At three hearings, Senate and House of Representatives members probed top officials of the three companies that ran the exploratory deep-water drilling operation: BP, Transocean, and Halliburton. Most glaring, at a hearing of the House Energy & Commerce subcommittee on oversight, members presented preliminary results of a staff examination that found operation and maintenance failures of the blowout preventer, a 450-ton device that sits on the ocean floor at the top of the wellhead. It is intended to be a last-ditch fail-safe mechanism to block an uncontrolled surge of gas and oil using a system of automatic valves, shears, and pistons to seal the well pipe.
“Our investigation is at its early stages,” subcommittee Chairman Rep. Bart Stupak (D-Mich.) noted, “but already we have uncovered at least four significant problems with the blowout preventer.”
Representatives of the three companies—Lamar McKay, president of BP America; Steven L. Newman, president of Transocean, which ran the Deepwater Horizon drilling rig; and Tim Probert, chief health, safety, and environment officer of Halliburton, which supported drilling operations—expressed condolences to the dead workers’ families and to the fishermen and others who depend on the Gulf’s beauty and bounty for their enjoyment and livelihoods. But they offered few insights into how the accident occurred, and mostly they blamed one another.

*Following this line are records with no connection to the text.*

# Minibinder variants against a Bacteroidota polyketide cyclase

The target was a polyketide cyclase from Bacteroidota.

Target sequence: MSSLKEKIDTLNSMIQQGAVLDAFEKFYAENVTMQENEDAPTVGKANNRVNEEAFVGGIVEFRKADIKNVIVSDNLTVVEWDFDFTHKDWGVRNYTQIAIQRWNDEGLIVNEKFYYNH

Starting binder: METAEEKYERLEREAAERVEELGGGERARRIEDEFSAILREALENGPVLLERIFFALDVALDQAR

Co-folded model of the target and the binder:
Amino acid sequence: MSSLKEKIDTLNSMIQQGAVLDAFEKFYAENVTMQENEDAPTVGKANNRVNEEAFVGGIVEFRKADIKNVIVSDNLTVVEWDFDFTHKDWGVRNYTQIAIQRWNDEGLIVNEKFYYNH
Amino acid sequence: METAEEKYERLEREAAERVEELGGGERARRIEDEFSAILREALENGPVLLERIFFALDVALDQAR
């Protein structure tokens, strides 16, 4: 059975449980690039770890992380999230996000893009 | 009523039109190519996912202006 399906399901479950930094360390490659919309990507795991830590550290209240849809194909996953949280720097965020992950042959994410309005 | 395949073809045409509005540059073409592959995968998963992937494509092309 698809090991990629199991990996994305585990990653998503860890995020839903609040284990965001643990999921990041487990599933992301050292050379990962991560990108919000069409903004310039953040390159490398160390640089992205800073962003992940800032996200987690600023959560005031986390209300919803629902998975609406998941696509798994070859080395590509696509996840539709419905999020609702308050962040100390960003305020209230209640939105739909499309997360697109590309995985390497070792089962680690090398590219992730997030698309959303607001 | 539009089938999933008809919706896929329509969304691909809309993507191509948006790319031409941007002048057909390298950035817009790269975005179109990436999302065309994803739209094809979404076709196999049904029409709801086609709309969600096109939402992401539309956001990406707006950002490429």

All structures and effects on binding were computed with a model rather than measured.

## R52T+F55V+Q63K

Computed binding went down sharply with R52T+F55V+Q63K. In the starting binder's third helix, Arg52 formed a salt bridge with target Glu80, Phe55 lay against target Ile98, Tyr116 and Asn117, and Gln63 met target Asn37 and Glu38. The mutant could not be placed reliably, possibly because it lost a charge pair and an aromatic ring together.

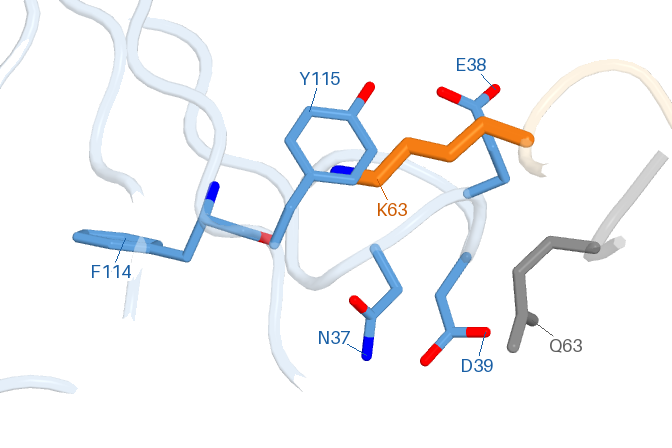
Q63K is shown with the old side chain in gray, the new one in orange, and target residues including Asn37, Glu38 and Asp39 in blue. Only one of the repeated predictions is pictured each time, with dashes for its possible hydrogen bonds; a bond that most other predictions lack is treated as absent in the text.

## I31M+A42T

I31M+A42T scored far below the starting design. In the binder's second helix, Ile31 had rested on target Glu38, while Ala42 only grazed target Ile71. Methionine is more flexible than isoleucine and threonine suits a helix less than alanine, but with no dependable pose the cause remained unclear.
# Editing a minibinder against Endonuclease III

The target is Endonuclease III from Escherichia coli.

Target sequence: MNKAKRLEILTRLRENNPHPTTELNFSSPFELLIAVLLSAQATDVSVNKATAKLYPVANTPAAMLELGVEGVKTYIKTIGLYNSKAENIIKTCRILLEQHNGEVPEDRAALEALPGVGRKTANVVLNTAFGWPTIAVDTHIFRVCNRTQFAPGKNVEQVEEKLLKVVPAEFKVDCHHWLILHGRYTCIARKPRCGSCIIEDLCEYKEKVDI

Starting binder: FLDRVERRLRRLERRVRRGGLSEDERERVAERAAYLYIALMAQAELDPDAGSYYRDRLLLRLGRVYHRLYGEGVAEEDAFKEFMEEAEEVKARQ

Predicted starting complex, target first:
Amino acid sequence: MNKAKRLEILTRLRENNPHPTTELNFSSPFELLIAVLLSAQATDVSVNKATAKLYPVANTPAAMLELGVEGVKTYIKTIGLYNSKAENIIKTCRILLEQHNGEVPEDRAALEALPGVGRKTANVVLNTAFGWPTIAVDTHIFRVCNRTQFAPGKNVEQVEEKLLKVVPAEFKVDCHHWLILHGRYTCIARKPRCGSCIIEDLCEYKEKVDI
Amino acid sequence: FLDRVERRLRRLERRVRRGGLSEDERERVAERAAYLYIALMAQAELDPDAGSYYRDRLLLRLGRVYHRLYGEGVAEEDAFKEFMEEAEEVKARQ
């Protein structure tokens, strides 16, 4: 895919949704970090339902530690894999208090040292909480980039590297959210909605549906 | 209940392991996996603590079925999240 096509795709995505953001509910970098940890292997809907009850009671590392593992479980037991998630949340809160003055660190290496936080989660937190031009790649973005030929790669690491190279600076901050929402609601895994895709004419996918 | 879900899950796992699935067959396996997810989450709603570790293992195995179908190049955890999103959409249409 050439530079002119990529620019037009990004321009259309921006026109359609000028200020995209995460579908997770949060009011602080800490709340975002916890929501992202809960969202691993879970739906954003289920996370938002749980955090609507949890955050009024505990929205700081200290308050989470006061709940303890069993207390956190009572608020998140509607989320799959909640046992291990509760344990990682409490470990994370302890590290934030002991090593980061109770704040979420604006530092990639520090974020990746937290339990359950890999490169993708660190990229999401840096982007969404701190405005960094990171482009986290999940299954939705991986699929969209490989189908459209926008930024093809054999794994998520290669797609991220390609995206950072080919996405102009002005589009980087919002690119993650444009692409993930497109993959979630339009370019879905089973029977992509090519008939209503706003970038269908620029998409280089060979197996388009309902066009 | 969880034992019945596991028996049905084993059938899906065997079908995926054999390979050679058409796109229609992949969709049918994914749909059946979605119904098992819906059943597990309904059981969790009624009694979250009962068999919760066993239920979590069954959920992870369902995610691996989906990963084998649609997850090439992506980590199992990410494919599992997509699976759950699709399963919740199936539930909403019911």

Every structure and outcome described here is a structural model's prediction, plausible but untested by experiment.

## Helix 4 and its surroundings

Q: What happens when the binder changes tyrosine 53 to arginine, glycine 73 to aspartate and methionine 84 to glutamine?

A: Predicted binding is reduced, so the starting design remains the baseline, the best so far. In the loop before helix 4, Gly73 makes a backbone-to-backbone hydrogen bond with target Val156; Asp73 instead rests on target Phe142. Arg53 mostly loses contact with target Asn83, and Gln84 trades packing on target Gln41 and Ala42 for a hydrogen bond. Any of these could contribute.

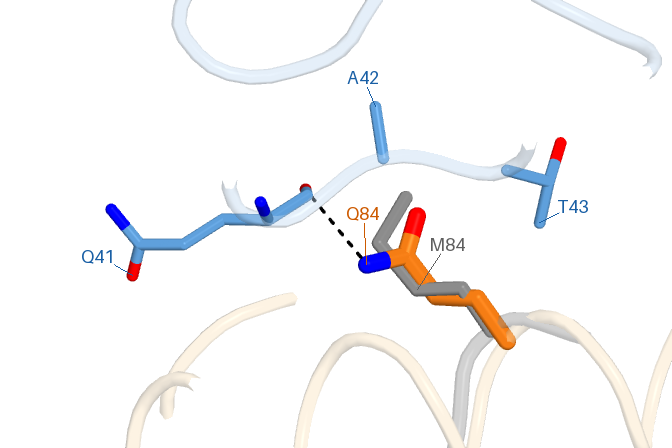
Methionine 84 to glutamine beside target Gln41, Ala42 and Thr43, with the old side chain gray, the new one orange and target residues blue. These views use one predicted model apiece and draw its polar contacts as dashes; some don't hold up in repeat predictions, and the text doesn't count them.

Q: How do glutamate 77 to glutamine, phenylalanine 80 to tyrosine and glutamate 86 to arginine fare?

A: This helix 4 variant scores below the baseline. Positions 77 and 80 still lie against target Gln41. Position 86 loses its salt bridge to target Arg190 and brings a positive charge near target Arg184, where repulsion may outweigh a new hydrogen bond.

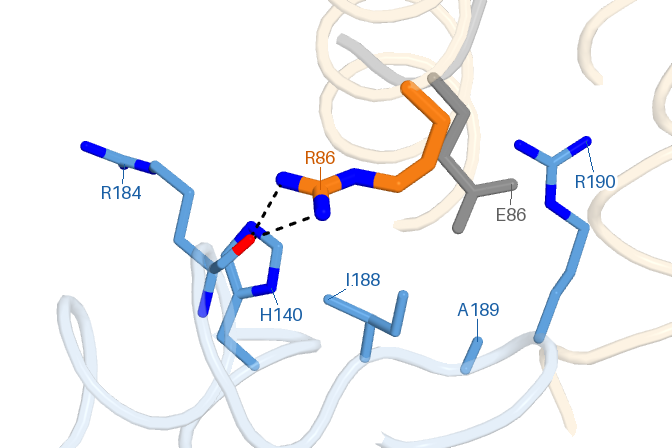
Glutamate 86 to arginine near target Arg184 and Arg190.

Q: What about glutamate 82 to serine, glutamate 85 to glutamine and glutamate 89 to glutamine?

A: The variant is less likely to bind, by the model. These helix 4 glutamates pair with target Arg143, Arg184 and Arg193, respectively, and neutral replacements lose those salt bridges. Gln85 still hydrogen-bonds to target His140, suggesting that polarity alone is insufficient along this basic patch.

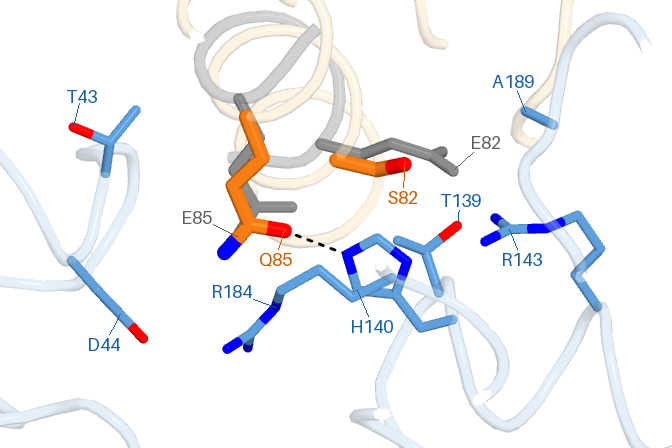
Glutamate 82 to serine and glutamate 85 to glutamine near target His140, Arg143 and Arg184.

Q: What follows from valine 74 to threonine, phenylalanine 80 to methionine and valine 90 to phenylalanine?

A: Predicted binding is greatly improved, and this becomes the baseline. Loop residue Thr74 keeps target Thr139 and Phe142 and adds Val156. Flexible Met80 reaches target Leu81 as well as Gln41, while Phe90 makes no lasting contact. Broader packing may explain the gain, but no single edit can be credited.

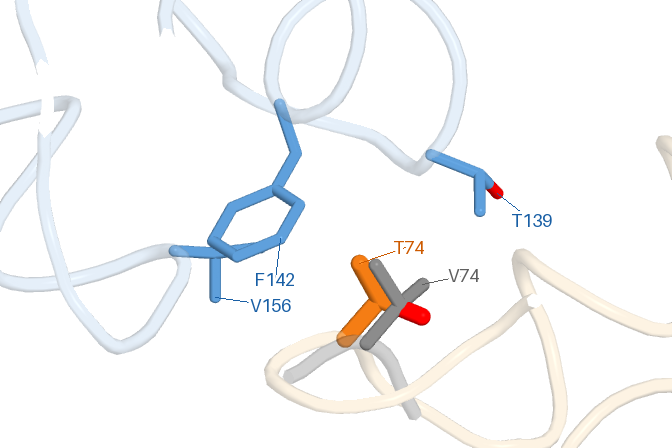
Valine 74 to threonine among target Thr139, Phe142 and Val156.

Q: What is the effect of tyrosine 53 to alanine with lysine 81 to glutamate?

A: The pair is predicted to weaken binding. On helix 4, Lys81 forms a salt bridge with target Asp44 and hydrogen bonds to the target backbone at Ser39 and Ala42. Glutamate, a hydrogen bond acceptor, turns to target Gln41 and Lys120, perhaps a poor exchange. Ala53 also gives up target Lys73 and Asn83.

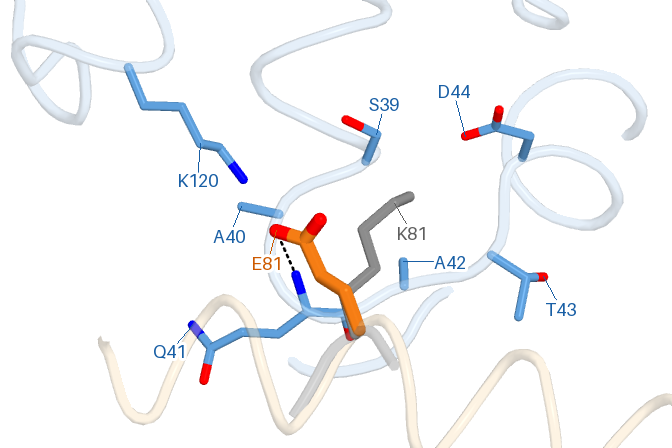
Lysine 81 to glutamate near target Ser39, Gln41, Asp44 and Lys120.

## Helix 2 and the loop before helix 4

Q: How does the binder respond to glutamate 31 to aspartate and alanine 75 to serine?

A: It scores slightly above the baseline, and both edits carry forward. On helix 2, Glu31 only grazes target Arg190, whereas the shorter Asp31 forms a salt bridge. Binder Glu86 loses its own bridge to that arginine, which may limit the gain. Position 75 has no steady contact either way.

Halliburton and Transocean stressed that they were contractors to BP—the main operator—and as such, BP must bear final responsibility. Transocean’s Newman added that Halliburton also may have been responsible for the root cause of the explosion because it had just applied the first of two layers of cement to temporarily seal the exploratory well when it blew.
On the other hand, BP’s McKay pointed to Transocean’s role as the driller and its responsibility for the blowout preventer, which failed.
Concerning liability, McKay acknowledged that under U.S. law BP is responsible and will be held liable. He said the company will pay all “legitimate” claims, which are expected to be in the tens of billions of dollars.
Sen. Lisa Murkowski (R), a drilling supporter from oil-rich Alaska, chided the three for blaming one another and said, “I would suggest to all three of you that we are all in this together because this incident will have impact on the energy policy for this country, and if we can’t continue to operate and convince people that we can perform safely then not only will BP not be out there but the Transoceans won’t be out there to drill and the Halliburtons won’t be there to do the cementing. So we had better figure out how to make this happen.”
Also this week, Department of the Interior Secretary Ken Salazar announced an overhaul of Interior’s Minerals Management Service, which oversees offshore oil and gas drilling. MMS, Salazar said, would be split into two parts: one to issue drilling permits and collect oil industry royalties, which reached $13 billion last year, and the other to enforce offshore oil drilling and production safety regulations.
Ending the conflict of interest between enforcement and royalty collection was just a “first step,” Salazar said, and eventually, regulation of offshore drilling may be shifted to a separate part of the Interior Department.
In the meantime, in a New Orleans’ suburb, the Coast Guard and MMS held their first public hearings in their investigation of the accident and its causes. At the same time, Salazar announced that the National Academy of Engineering will be enlisted to conduct an independent study of the root causes of the accident.